My temperature obsession carried over to the addition of the butter.  Convinced that the stick was not room temperature, I cradled and carried it around for a while before getting brave enough to slice it and add by bits to the dough.  And just as the recipe indicated, the dough actually “came apart” somewhat – oddly reassuring.

Perhaps the most embarrassing confession of all is that after removing the dough to attempt half of the kneading by hand, I soon realized that I desperately need to work on my upper body strength and quickly returned the dough to the bowl of my beautiful black Kitchen Aid mixer.  Which, I might add, got enough of a work out that it was hot to the touch – yeah, baby!  And voila, I ended up with a dough ball which actually rose!  A miracle.  Really, I was afraid to pull out my biggest glass mixing bowl because I didn’t want to shame the dough when it expanded by the typically (for me) normal miniscule amount visible only under a magnifying glass.
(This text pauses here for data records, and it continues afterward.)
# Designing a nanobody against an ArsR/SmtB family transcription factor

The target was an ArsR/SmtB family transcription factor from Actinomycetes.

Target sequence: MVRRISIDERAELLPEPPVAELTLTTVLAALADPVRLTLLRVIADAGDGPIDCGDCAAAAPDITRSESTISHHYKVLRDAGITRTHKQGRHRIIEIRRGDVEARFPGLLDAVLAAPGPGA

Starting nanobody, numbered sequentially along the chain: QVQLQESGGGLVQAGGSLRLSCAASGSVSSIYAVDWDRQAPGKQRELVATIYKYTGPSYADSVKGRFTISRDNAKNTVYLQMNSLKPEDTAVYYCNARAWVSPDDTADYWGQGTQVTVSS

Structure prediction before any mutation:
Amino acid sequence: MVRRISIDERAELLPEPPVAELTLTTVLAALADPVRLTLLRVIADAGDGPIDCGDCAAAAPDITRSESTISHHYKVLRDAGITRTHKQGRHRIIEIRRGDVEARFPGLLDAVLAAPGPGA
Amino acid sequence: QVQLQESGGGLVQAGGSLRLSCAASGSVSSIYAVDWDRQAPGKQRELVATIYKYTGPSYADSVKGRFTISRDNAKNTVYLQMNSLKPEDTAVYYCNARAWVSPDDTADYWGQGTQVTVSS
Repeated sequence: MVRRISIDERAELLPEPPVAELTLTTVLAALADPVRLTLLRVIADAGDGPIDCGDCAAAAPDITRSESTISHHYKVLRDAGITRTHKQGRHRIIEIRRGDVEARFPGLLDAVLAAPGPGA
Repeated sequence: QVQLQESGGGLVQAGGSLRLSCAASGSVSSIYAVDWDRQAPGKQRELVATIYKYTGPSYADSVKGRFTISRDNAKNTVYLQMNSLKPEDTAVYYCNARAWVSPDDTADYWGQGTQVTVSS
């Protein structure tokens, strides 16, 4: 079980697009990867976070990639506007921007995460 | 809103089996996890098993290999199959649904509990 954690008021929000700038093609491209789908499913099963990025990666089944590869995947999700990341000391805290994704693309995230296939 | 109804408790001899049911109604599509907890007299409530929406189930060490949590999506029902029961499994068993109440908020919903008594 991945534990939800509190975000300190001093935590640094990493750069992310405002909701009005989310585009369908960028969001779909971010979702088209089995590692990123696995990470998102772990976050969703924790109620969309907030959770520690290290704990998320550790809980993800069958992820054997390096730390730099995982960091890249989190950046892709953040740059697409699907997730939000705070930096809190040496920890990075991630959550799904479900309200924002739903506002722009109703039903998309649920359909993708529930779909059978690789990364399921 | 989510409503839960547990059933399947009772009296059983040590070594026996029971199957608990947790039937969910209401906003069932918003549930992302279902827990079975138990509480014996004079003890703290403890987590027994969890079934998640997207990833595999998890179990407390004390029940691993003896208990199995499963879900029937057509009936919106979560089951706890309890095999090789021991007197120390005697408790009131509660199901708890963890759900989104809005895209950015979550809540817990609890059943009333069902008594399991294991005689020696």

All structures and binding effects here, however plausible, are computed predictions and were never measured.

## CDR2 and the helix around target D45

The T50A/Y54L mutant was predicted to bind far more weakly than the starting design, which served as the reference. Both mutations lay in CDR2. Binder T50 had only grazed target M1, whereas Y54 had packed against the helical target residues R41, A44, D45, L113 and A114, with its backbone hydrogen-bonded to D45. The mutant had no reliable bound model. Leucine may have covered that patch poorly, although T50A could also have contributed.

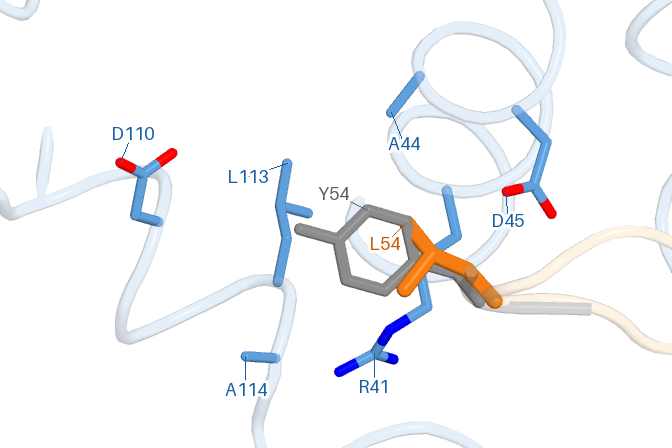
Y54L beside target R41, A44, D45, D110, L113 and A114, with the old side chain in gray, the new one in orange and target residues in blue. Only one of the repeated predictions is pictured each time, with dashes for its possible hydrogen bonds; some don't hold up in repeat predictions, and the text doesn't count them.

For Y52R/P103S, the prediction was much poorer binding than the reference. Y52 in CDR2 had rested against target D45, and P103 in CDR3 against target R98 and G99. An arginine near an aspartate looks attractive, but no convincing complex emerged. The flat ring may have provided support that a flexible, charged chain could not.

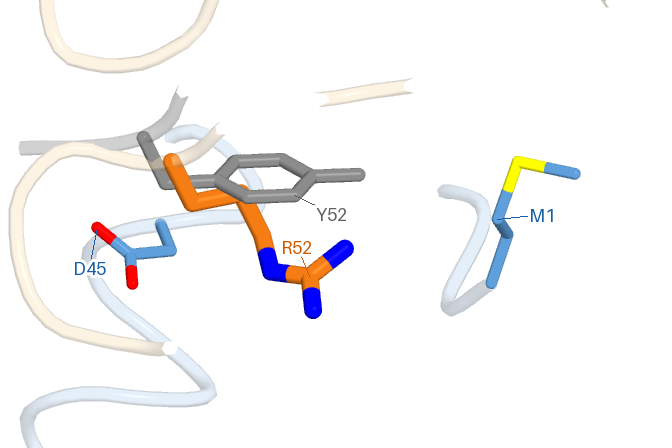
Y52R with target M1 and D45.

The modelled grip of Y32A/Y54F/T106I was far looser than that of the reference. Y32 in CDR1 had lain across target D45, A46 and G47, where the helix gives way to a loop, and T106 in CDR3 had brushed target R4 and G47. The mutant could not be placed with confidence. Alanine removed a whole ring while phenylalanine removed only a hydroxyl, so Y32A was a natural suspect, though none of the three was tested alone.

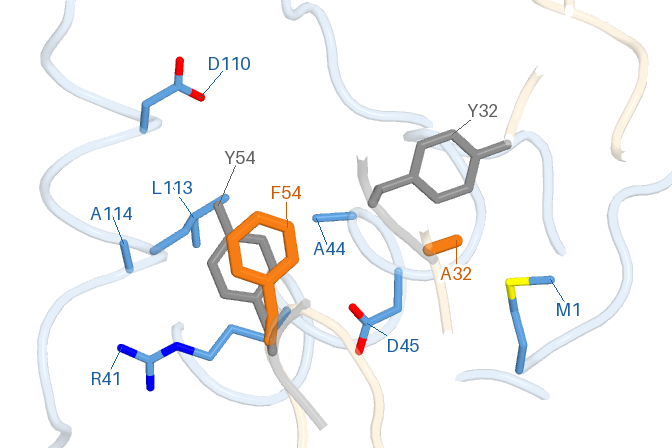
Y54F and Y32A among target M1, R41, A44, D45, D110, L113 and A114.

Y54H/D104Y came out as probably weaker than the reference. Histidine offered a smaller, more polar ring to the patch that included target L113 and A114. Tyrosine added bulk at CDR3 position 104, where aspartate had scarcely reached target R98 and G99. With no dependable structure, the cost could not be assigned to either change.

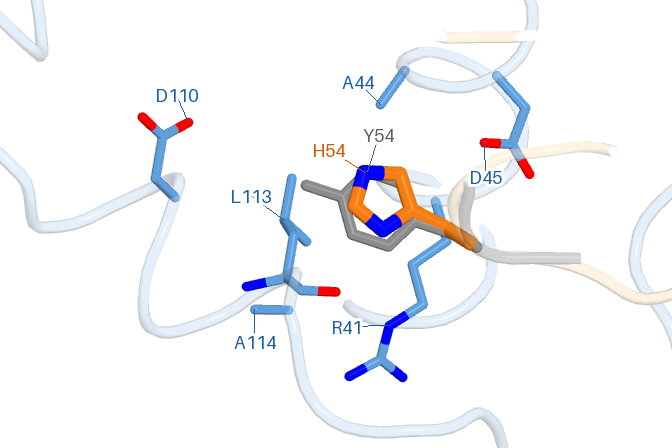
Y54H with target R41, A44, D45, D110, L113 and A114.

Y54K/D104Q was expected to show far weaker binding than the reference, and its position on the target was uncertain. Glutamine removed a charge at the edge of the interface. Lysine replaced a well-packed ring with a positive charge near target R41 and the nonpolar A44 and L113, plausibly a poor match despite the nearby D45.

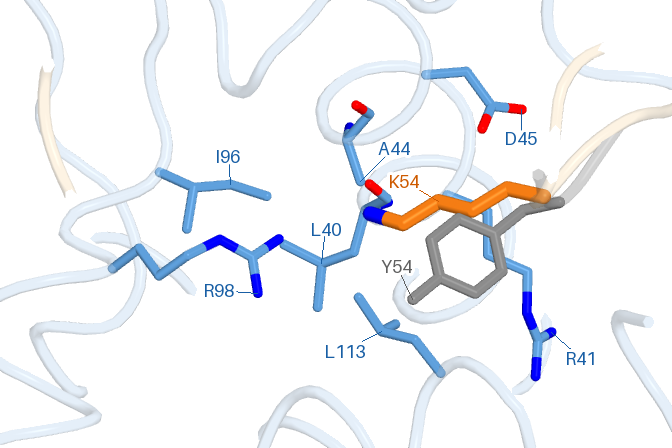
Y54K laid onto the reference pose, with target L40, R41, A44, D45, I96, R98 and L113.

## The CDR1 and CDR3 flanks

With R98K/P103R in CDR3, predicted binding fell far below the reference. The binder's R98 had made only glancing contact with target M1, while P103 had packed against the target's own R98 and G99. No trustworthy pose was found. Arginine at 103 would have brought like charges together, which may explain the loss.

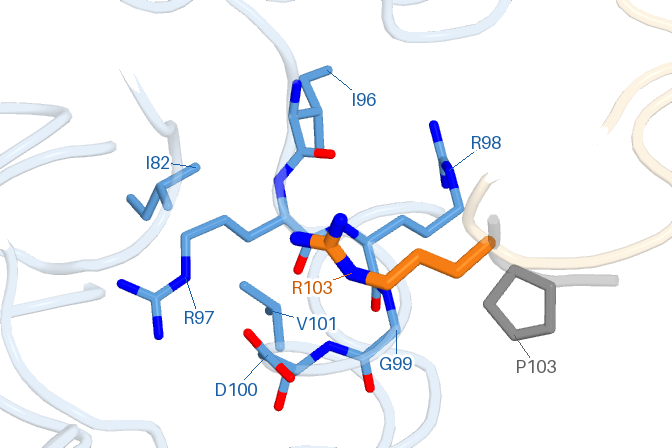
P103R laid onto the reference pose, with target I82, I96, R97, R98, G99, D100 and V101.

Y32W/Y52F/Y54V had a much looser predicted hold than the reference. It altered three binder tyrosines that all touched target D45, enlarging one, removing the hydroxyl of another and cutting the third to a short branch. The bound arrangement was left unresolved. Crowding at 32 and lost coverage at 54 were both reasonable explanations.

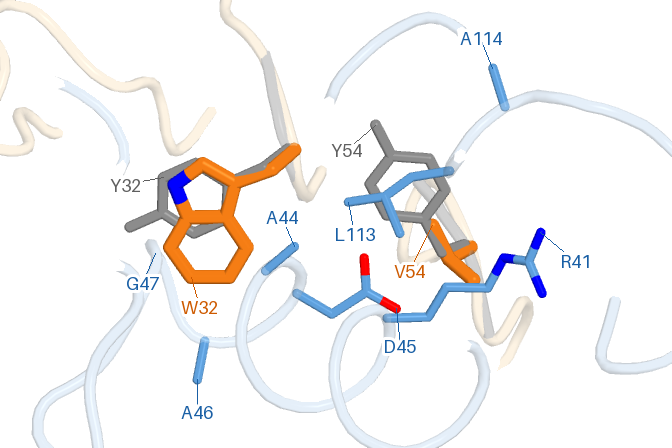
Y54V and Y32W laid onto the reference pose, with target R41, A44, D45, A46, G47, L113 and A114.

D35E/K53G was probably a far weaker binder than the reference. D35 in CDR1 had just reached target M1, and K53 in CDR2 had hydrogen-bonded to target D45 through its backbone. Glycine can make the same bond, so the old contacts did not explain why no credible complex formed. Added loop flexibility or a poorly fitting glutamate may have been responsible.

But my dough ball DID expand and gave me the courage to continue.  Feeling strong, I  shaped my dough rectangles by hand, no rolling-pin for me.  Yes, I did measure them to see if they were close to 9 x 12.  Being this obsessed, I greatly appreciated the pictorial step by step for shaping the dough.  This step, too, turned out well and  the instructions were easy to follow and clear.  My next breath-holding dilemma occurred when I realized that my two loaf pans were different in size; one being slightly larger than recommended.  Luckily I remembered that our Wal-Mart is under reconstruction and I had sworn never to step foot in there again even under the threat of uneven loaves.

 

I am still amused at how happy the sight of the dough expanding over the lip of the loaf pan made me.  For this “second rise”, I had set the loaf pans on the back porch table in the sun.  45 minutes and the loaves looked as if they were “growing over the tops of the pans!”  That and a 70 degree January day in Charleston in the afternoon sun didn’t hurt.

 

 Final result: you are my sunshine. 

“Storing?”  Really?

Hello world!

Hello World!  “Baking with Julia” purchased and previewed, foodie blog sites perused, I am excited to start this adventure, however intimidated and daunted I may be.  Although I fancy myself an obsessed foodie and a passable cook, I have never had the time to refine my interest into either a credible art form or educate myself to a more professional level of skill!  Looking forward to a set format and time frame to take my interest one step further.